KABAR.NEWS, Jakarta - Ikatan Senat Mahasiswa Ekonomi Indonesia atau ISMEI menyampaikan penolakan terhadap pengesehan Undang-Undang Omnibus Law Cipta Kerja.


Biro Pergerakan dan Aksi Pengurus Pusat Ismei, Lexyanto Datuan, menilai sejak awal Rancangan Undang-Undang Cipta Kerja memang diarahkan untuk memperkuat investasi ekonomi dalam skala besar. 

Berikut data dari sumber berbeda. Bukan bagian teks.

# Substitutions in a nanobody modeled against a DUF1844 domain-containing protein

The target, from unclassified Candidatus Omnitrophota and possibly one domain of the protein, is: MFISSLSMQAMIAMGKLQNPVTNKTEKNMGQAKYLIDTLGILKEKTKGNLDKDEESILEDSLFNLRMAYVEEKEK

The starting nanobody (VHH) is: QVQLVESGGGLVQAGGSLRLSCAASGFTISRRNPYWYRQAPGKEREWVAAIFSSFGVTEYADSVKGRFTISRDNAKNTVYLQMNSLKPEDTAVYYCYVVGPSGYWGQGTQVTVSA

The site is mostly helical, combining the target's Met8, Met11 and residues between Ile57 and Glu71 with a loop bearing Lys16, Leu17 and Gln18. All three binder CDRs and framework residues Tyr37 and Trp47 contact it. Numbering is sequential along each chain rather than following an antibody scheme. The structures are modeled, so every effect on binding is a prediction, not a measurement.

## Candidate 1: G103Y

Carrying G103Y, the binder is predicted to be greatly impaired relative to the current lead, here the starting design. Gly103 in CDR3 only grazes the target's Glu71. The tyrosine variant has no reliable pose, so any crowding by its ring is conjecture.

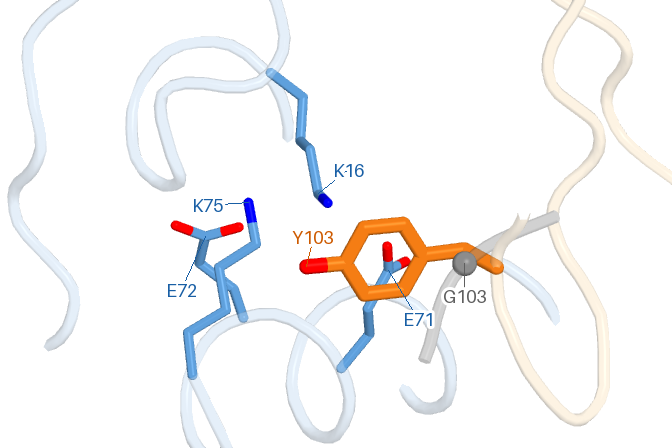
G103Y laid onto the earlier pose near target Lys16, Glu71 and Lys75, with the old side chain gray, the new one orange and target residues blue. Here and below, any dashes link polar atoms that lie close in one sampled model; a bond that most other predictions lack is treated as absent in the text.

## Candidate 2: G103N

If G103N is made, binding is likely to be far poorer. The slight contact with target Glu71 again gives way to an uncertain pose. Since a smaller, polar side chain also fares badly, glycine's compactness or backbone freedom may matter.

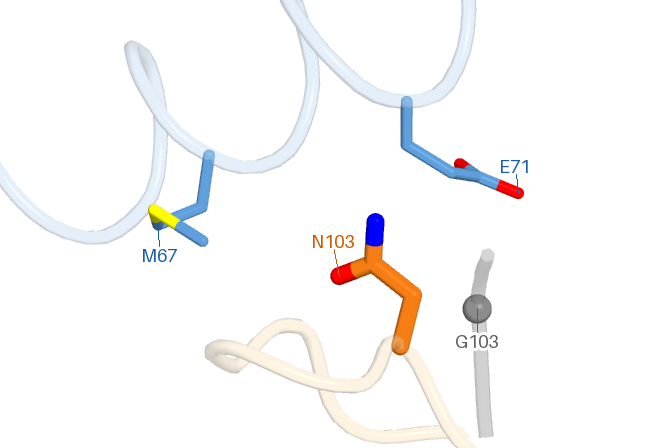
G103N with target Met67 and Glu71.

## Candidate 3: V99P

ISMEI menyayangkan karena proses perumusan UU ini tertutup, tergesa-gesa, termasuk mengabaikan prinsip kehati-hatian dalam merumuskan perubahan ratusan pasal dari macam-macam UU tanpa memperhitungkan dampak sosial, ekonomi dan politik. 

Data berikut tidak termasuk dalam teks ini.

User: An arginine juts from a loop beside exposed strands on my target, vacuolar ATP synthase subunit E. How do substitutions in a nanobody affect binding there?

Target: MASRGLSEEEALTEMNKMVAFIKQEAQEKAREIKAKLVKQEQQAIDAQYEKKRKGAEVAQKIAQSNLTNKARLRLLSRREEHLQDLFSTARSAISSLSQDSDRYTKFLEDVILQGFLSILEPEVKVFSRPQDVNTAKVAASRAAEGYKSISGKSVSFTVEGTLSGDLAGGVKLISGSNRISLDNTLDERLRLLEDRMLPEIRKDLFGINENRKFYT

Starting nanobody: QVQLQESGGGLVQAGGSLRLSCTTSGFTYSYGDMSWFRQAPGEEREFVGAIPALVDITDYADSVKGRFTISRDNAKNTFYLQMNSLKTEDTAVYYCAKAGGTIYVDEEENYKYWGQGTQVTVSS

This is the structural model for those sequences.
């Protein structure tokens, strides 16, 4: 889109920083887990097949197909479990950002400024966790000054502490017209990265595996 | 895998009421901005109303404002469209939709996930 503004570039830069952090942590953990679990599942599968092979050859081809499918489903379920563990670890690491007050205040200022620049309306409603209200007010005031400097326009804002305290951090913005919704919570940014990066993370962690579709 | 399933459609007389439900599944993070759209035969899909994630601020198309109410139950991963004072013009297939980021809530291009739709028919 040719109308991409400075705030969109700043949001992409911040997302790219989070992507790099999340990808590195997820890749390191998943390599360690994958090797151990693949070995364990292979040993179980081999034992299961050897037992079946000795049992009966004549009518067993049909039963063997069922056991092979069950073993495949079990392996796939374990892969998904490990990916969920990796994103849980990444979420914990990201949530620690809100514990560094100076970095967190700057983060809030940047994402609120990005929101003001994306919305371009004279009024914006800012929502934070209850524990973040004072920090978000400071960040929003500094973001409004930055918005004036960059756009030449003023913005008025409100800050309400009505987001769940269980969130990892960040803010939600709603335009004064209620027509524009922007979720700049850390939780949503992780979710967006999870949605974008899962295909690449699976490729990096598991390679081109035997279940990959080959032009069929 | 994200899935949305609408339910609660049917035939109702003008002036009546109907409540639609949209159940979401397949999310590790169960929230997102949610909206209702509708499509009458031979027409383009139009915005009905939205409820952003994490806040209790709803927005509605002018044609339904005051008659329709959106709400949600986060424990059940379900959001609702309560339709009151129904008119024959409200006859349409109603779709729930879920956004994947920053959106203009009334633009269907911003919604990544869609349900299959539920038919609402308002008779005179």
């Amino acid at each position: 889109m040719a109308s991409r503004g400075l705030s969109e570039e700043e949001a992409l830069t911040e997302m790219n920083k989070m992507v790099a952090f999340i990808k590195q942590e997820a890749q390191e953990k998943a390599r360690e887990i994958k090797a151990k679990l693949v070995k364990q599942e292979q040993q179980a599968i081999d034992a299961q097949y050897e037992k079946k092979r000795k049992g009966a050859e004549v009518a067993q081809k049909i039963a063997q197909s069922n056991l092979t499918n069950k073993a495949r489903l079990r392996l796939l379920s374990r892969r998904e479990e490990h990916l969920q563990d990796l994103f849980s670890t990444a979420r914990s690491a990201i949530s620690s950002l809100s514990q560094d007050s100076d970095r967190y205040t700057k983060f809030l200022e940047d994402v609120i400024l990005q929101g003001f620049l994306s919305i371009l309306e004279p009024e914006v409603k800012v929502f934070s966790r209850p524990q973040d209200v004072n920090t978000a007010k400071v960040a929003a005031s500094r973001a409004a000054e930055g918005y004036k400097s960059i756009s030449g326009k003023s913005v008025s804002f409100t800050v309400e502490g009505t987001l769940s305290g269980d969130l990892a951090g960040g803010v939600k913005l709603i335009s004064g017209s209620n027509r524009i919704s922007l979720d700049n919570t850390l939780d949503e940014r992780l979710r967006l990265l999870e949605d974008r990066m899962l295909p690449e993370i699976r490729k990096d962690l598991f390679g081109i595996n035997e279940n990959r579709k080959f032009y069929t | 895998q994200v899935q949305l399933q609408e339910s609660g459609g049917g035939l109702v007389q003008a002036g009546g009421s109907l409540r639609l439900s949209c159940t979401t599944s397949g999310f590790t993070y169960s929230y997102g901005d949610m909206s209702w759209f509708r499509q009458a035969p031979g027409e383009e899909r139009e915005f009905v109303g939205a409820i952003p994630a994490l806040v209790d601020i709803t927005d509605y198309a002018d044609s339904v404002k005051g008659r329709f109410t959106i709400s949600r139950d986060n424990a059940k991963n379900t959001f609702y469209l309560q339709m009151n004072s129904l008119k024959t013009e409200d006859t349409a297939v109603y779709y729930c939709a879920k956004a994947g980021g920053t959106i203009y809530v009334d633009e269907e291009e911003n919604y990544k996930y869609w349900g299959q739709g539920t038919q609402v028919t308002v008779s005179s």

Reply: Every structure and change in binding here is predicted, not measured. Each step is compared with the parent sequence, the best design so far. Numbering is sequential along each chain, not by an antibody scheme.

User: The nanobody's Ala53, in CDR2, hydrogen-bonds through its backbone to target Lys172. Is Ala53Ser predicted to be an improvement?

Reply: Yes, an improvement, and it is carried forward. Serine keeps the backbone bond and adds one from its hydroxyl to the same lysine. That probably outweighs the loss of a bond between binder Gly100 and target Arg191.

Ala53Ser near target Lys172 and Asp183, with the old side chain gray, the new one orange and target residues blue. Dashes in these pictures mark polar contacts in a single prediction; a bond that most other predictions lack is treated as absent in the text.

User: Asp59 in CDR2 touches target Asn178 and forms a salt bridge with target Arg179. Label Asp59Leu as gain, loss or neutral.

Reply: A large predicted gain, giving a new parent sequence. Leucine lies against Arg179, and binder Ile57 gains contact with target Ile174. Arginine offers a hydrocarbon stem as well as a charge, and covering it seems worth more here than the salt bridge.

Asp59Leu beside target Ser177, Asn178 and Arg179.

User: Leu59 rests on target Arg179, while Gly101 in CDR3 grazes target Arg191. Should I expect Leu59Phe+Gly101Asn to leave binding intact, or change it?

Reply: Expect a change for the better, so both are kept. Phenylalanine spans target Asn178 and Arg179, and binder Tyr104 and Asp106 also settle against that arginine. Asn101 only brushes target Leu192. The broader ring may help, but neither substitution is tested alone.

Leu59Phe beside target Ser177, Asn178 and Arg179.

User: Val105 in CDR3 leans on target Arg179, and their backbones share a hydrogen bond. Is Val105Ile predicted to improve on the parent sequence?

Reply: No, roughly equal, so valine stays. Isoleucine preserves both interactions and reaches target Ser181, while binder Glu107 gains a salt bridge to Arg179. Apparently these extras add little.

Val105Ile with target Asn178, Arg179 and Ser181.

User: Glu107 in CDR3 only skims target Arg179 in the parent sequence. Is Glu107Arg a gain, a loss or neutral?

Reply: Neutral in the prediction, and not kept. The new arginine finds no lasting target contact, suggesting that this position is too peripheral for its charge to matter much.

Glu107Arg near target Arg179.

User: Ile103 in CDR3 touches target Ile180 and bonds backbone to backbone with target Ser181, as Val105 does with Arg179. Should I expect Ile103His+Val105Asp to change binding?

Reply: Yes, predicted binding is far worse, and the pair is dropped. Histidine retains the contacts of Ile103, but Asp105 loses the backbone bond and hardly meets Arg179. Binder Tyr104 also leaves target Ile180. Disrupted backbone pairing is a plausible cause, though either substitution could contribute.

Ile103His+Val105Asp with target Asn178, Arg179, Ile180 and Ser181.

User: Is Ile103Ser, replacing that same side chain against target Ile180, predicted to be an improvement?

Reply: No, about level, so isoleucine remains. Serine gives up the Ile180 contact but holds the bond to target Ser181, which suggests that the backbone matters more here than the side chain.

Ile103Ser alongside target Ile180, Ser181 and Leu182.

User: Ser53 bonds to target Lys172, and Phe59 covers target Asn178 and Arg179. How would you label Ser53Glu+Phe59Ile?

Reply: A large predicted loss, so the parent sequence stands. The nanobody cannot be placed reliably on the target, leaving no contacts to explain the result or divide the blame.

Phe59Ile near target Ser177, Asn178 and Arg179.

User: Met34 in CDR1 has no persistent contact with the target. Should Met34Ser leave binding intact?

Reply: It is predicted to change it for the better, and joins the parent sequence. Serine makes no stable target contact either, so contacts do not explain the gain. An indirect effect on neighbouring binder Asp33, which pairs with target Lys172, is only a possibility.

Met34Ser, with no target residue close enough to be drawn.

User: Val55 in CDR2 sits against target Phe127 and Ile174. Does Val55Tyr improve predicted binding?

Baca juga: Tujuh Undang-Undang yang Dihapus dari Omnibus Law Cipta Kerja


Menurut Lexyanto, pemerintah mengklaim sudah mengetahui bahwa penghambat utama masuknya investor ke Indonesia karena proses perizinan oleh birokrasi yang berbelit-belit. Hambatan itulah mesti diubah tanpa harus membuat aturan hukum sapu jagad.


"Seharusnya pemerintah fokus pada perbaikan perizinan saja tanpa harus melalui Omnibus Law. Agar tidak terjadi kesalahan tafsir di tengah - tengah mengenai tujuan dibuatnya Omnibus Law ini," kata Datuan dalam keterangan tertulis yang diterima KABAR.NEWS, Selasa (13/10/2020).

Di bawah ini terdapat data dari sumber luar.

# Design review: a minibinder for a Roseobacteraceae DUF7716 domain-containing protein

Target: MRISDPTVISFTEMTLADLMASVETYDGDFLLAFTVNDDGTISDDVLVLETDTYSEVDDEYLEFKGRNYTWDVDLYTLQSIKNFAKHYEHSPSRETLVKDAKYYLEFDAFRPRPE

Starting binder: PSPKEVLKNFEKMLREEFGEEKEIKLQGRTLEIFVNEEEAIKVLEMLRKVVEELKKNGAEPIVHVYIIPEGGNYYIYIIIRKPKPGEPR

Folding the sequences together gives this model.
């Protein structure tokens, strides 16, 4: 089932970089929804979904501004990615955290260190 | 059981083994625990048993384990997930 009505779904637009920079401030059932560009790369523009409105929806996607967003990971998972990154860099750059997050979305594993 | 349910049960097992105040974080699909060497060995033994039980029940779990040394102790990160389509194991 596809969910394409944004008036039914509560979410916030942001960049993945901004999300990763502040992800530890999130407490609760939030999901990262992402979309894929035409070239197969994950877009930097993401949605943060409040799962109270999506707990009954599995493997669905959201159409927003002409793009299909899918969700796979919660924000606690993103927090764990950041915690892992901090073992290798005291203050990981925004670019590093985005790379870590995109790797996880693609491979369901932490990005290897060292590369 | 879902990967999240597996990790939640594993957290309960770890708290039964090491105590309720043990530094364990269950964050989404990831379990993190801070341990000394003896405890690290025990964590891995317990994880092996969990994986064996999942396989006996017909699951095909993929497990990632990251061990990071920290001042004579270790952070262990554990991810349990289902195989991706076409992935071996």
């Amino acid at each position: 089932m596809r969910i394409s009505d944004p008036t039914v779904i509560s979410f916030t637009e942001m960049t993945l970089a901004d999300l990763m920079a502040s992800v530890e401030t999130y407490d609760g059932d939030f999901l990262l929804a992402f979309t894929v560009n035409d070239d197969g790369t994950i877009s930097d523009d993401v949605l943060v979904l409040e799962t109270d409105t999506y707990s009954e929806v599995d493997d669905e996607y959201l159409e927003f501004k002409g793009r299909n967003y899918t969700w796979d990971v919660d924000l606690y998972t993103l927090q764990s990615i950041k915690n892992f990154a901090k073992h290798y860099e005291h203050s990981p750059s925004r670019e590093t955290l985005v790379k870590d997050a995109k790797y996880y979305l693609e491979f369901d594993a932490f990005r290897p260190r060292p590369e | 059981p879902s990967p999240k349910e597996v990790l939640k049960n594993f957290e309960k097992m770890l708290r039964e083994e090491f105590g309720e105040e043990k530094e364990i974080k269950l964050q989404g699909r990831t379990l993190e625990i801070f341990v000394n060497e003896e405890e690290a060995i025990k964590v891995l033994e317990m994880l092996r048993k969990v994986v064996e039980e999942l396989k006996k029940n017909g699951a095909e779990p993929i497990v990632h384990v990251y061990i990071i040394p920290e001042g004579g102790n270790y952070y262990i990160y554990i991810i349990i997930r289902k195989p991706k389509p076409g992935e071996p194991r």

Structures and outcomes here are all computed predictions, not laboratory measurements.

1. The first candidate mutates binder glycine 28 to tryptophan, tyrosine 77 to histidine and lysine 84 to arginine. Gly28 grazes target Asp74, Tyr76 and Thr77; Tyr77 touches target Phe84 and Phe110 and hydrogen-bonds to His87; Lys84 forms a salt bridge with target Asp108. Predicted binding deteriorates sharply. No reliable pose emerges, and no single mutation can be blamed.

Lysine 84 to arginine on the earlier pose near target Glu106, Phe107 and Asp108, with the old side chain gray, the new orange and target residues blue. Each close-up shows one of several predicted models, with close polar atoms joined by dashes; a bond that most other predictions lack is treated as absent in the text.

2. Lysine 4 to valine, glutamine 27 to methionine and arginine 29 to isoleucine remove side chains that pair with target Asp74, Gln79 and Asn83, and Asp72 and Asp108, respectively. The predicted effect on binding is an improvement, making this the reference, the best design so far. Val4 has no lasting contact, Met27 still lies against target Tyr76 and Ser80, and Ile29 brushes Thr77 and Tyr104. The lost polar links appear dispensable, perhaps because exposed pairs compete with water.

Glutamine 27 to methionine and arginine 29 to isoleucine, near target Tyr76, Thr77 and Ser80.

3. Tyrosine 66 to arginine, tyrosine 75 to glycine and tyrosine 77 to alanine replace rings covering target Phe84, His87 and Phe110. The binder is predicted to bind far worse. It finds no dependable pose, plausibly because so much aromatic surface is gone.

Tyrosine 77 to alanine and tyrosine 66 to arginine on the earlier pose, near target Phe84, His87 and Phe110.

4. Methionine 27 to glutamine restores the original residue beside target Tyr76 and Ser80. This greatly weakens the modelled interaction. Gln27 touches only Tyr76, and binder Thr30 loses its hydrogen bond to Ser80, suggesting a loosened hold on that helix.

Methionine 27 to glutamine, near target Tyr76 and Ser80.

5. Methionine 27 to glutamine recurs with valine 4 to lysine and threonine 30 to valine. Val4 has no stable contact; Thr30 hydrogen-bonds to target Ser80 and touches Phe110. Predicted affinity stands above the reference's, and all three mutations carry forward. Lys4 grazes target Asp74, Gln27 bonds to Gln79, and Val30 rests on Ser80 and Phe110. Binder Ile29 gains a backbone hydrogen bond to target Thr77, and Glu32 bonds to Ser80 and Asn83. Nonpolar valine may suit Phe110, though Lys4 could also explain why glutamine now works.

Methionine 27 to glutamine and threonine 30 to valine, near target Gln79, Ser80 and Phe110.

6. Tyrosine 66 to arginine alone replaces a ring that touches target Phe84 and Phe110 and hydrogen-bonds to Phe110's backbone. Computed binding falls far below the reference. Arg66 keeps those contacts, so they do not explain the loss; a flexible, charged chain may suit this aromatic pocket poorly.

Lexyanto menyebut, pihakya telah menantang pemerintah untuk terbuka soal data investasi yang akan masuk ke Indonesia jika UU Omnibus Law diundangkan pemerintah.


Keterbukaan data yang dimaksud adalah siapa dan berapa banyak investor yang telah mengeluarkan lampu hijau untuk berinvestasi ke Indonesia, berapa banyak yang masih ragu-ragu dan  berapa banyak Investasi yang masih dalam kategori merah atau masih sebatas melihat dan menunggu. 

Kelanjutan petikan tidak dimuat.